院子里死一般的寂静,只剩下宣读声和众人越来越粗重的呼吸声。

人群中的傻柱,脸色早已煞白。

他的身体僵在原地,大脑一片空白。

那些日期,那些金额,那些熟悉的签名……每一个字,都像一根烧红的钢针,狠狠扎进他的心脏。

他想起了妹妹雨水从小到大的拮据,想起了自己为了接济秦淮茹家而省下的每一分钱,想起了这么多年来,他对“一大爷”的无条件信任与崇拜。

原来,一切都是假的。

当最后一张存根被念完,邮局工作人员将那厚厚一叠“罪证”往桌上重重一放,发出一声沉闷的巨响。

这声响,也像一记重锤,砸在了每个人的心上。

王主任往前踏出一步,手指几乎要戳到易中海的鼻尖上,每一个字都像是从牙缝里挤出来的。

“易中海!”

“人证!物证!俱在!”

“你还有什么话好说!”

这一声厉喝,如同平地惊雷,炸得易中海整个身体猛地一颤。

他抬起头,浑浊的眼球费力地转动着,扫过周围一张张或鄙夷、或愤怒、或震惊的脸。

狡辩?

如何狡辩?

那些白纸黑字,那些他亲手签下的名字,就是最锋利的刀,已经将他所有的伪装和谎言剥得一干二净!

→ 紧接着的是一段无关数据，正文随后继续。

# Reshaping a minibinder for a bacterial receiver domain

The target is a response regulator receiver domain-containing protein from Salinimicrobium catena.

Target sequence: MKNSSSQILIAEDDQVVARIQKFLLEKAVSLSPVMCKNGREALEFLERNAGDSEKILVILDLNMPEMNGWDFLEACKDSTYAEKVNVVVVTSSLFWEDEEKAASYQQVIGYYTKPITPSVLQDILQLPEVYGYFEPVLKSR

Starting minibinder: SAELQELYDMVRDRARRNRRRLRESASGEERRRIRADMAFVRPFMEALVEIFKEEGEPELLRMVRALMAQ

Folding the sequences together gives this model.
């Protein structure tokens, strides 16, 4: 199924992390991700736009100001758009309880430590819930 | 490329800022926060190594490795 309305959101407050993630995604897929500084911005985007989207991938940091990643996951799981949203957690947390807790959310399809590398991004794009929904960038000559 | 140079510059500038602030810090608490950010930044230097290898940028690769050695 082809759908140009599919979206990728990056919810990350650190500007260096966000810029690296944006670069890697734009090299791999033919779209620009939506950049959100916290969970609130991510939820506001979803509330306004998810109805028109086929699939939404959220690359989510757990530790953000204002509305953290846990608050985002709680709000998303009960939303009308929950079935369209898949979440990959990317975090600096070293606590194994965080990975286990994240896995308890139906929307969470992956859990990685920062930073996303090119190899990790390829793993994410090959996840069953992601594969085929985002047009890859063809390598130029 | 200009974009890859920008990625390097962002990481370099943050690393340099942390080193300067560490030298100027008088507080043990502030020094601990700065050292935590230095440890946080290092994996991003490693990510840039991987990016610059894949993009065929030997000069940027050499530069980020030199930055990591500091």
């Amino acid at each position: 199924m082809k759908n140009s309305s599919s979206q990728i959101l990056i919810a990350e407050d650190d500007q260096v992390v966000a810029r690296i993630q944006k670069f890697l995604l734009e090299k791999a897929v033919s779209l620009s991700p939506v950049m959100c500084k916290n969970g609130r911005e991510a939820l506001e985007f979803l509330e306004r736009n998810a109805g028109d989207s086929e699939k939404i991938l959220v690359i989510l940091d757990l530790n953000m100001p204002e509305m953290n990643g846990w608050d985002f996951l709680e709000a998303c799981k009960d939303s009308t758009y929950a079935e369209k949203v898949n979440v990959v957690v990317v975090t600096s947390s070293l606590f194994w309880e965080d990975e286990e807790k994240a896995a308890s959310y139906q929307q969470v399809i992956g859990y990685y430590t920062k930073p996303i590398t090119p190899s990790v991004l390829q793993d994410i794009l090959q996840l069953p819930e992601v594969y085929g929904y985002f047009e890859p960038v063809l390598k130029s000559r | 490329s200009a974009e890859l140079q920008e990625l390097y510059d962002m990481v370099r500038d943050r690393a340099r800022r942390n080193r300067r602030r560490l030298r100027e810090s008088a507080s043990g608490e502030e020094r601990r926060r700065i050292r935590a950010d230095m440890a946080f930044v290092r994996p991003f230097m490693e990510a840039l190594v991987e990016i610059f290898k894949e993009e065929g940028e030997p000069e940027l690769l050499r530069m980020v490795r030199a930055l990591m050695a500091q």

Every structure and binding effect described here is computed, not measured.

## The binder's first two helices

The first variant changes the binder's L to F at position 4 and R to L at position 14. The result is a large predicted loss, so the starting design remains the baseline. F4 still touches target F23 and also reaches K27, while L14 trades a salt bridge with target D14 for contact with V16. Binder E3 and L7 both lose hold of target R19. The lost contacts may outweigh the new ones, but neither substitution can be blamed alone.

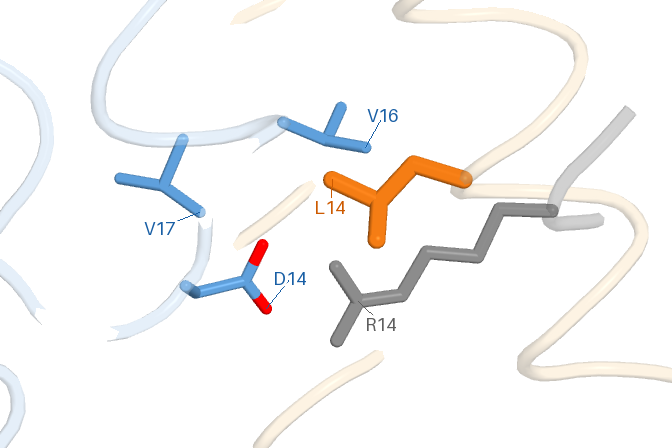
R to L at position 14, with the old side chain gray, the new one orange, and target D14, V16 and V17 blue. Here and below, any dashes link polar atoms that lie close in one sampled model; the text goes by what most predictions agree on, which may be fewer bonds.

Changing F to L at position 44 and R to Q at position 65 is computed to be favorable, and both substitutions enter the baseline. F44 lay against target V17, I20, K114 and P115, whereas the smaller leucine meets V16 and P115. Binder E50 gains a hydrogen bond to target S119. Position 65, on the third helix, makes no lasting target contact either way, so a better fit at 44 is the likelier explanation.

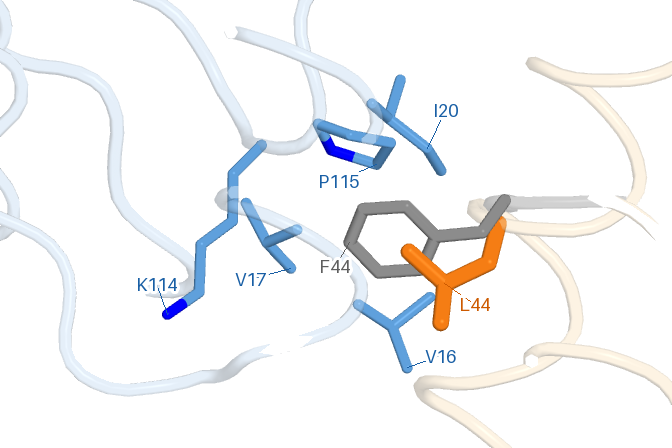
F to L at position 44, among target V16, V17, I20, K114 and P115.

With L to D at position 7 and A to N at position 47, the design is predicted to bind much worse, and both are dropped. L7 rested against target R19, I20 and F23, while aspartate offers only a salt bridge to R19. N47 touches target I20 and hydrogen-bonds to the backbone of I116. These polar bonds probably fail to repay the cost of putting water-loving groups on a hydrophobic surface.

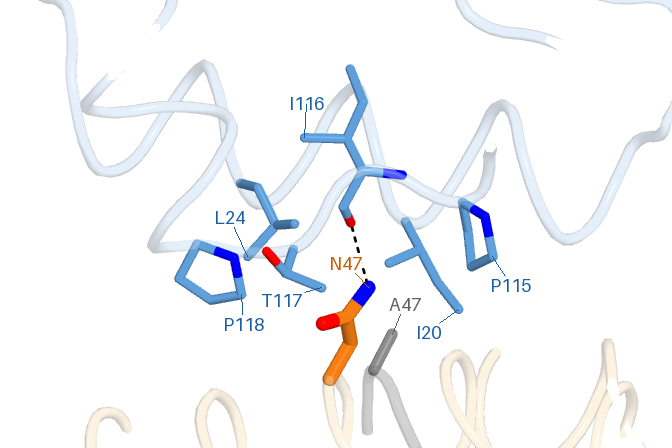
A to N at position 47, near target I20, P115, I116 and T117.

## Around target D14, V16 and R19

他张了张嘴,喉咙里发出一阵“嗬嗬”的、如同破风箱般的声音,却一个字也说不出来。

他毕生都在经营自己的“德高望重”,享受着被人尊敬、被人依赖的快感。可现在,他最珍视的一切,都成了最讽刺的笑话。

他感觉到,全院人的目光,都化作了利剑,将他千刀万剐。